What you need to do: Could you please reproduce the entries exactly, leaving out any pictures?

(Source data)

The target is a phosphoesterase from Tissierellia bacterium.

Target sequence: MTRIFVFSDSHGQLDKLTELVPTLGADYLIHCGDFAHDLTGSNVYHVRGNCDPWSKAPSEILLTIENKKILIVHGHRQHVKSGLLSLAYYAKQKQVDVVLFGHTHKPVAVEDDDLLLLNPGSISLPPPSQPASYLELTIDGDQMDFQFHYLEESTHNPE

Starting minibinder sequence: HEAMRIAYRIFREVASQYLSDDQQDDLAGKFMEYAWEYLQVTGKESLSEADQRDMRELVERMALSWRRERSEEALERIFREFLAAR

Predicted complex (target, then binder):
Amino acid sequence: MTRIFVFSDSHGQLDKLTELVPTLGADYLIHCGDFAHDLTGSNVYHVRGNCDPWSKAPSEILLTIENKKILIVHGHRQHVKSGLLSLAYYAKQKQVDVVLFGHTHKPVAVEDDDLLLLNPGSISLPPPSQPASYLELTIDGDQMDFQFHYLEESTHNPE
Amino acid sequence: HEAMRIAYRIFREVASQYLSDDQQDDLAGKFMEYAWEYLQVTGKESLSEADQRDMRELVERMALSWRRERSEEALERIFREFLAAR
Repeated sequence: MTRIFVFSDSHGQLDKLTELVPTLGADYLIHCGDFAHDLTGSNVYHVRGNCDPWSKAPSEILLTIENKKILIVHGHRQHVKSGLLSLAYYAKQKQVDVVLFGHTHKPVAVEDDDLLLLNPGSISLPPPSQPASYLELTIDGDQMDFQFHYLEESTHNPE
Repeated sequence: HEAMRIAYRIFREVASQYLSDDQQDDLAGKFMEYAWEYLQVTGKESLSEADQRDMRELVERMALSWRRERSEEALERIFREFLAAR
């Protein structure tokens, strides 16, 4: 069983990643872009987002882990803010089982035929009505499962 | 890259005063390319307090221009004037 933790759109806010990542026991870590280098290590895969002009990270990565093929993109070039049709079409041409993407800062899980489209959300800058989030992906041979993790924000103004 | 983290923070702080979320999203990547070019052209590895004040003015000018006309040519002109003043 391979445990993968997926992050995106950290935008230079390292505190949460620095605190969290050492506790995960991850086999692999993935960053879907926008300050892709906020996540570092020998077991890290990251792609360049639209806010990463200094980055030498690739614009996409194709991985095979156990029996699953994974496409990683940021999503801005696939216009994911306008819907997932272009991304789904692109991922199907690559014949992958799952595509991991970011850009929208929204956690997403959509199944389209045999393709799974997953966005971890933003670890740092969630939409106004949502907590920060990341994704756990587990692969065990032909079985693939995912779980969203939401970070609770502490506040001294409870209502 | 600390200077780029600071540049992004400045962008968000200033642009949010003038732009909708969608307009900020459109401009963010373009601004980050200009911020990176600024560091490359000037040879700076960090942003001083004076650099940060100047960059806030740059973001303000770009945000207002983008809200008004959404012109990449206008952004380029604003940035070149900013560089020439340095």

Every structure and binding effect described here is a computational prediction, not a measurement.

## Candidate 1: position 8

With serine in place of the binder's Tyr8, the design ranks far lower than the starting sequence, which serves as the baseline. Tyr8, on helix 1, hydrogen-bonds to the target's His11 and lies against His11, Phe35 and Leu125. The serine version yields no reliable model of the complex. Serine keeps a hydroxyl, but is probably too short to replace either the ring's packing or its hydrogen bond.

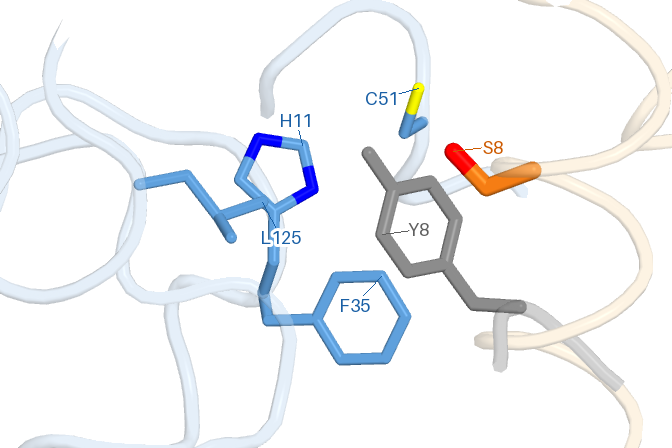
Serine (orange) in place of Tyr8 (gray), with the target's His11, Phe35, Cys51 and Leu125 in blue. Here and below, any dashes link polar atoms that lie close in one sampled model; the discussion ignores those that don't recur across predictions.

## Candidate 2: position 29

Completed exercise:
The target is a phosphoesterase from Tissierellia bacterium.

Target sequence: MTRIFVFSDSHGQLDKLTELVPTLGADYLIHCGDFAHDLTGSNVYHVRGNCDPWSKAPSEILLTIENKKILIVHGHRQHVKSGLLSLAYYAKQKQVDVVLFGHTHKPVAVEDDDLLLLNPGSISLPPPSQPASYLELTIDGDQMDFQFHYLEESTHNPE

Starting minibinder sequence: HEAMRIAYRIFREVASQYLSDDQQDDLAGKFMEYAWEYLQVTGKESLSEADQRDMRELVERMALSWRRERSEEALERIFREFLAAR

Predicted complex (target, then binder):
Amino acid sequence: MTRIFVFSDSHGQLDKLTELVPTLGADYLIHCGDFAHDLTGSNVYHVRGNCDPWSKAPSEILLTIENKKILIVHGHRQHVKSGLLSLAYYAKQKQVDVVLFGHTHKPVAVEDDDLLLLNPGSISLPPPSQPASYLELTIDGDQMDFQFHYLEESTHNPE
Amino acid sequence: HEAMRIAYRIFREVASQYLSDDQQDDLAGKFMEYAWEYLQVTGKESLSEADQRDMRELVERMALSWRRERSEEALERIFREFLAAR
Repeated sequence: MTRIFVFSDSHGQLDKLTELVPTLGADYLIHCGDFAHDLTGSNVYHVRGNCDPWSKAPSEILLTIENKKILIVHGHRQHVKSGLLSLAYYAKQKQVDVVLFGHTHKPVAVEDDDLLLLNPGSISLPPPSQPASYLELTIDGDQMDFQFHYLEESTHNPE
Repeated sequence: HEAMRIAYRIFREVASQYLSDDQQDDLAGKFMEYAWEYLQVTGKESLSEADQRDMRELVERMALSWRRERSEEALERIFREFLAAR
């Protein structure tokens, strides 16, 4: 069983990643872009987002882990803010089982035929009505499962 | 890259005063390319307090221009004037 933790759109806010990542026991870590280098290590895969002009990270990565093929993109070039049709079409041409993407800062899980489209959300800058989030992906041979993790924000103004 | 983290923070702080979320999203990547070019052209590895004040003015000018006309040519002109003043 391979445990993968997926992050995106950290935008230079390292505190949460620095605190969290050492506790995960991850086999692999993935960053879907926008300050892709906020996540570092020998077991890290990251792609360049639209806010990463200094980055030498690739614009996409194709991985095979156990029996699953994974496409990683940021999503801005696939216009994911306008819907997932272009991304789904692109991922199907690559014949992958799952595509991991970011850009929208929204956690997403959509199944389209045999393709799974997953966005971890933003670890740092969630939409106004949502907590920060990341994704756990587990692969065990032909079985693939995912779980969203939401970070609770502490506040001294409870209502 | 600390200077780029600071540049992004400045962008968000200033642009949010003038732009909708969608307009900020459109401009963010373009601004980050200009911020990176600024560091490359000037040879700076960090942003001083004076650099940060100047960059806030740059973001303000770009945000207002983008809200008004959404012109990449206008952004380029604003940035070149900013560089020439340095």

Every structure and binding effect described here is a computational prediction, not a measurement.

## Candidate 1: position 8

With serine in place of the binder's Tyr8, the design ranks far lower than the starting sequence, which serves as the baseline. Tyr8, on helix 1, hydrogen-bonds to the target's His11 and lies against His11, Phe35 and Leu125. The serine version yields no reliable model of the complex. Serine keeps a hydroxyl, but is probably too short to replace either the ring's packing or its hydrogen bond.

Serine (orange) in place of Tyr8 (gray), with the target's His11, Phe35, Cys51 and Leu125 in blue. Here and below, any dashes link polar atoms that lie close in one sampled model; the discussion ignores those that don't recur across predictions.

## Candidate 2: position 29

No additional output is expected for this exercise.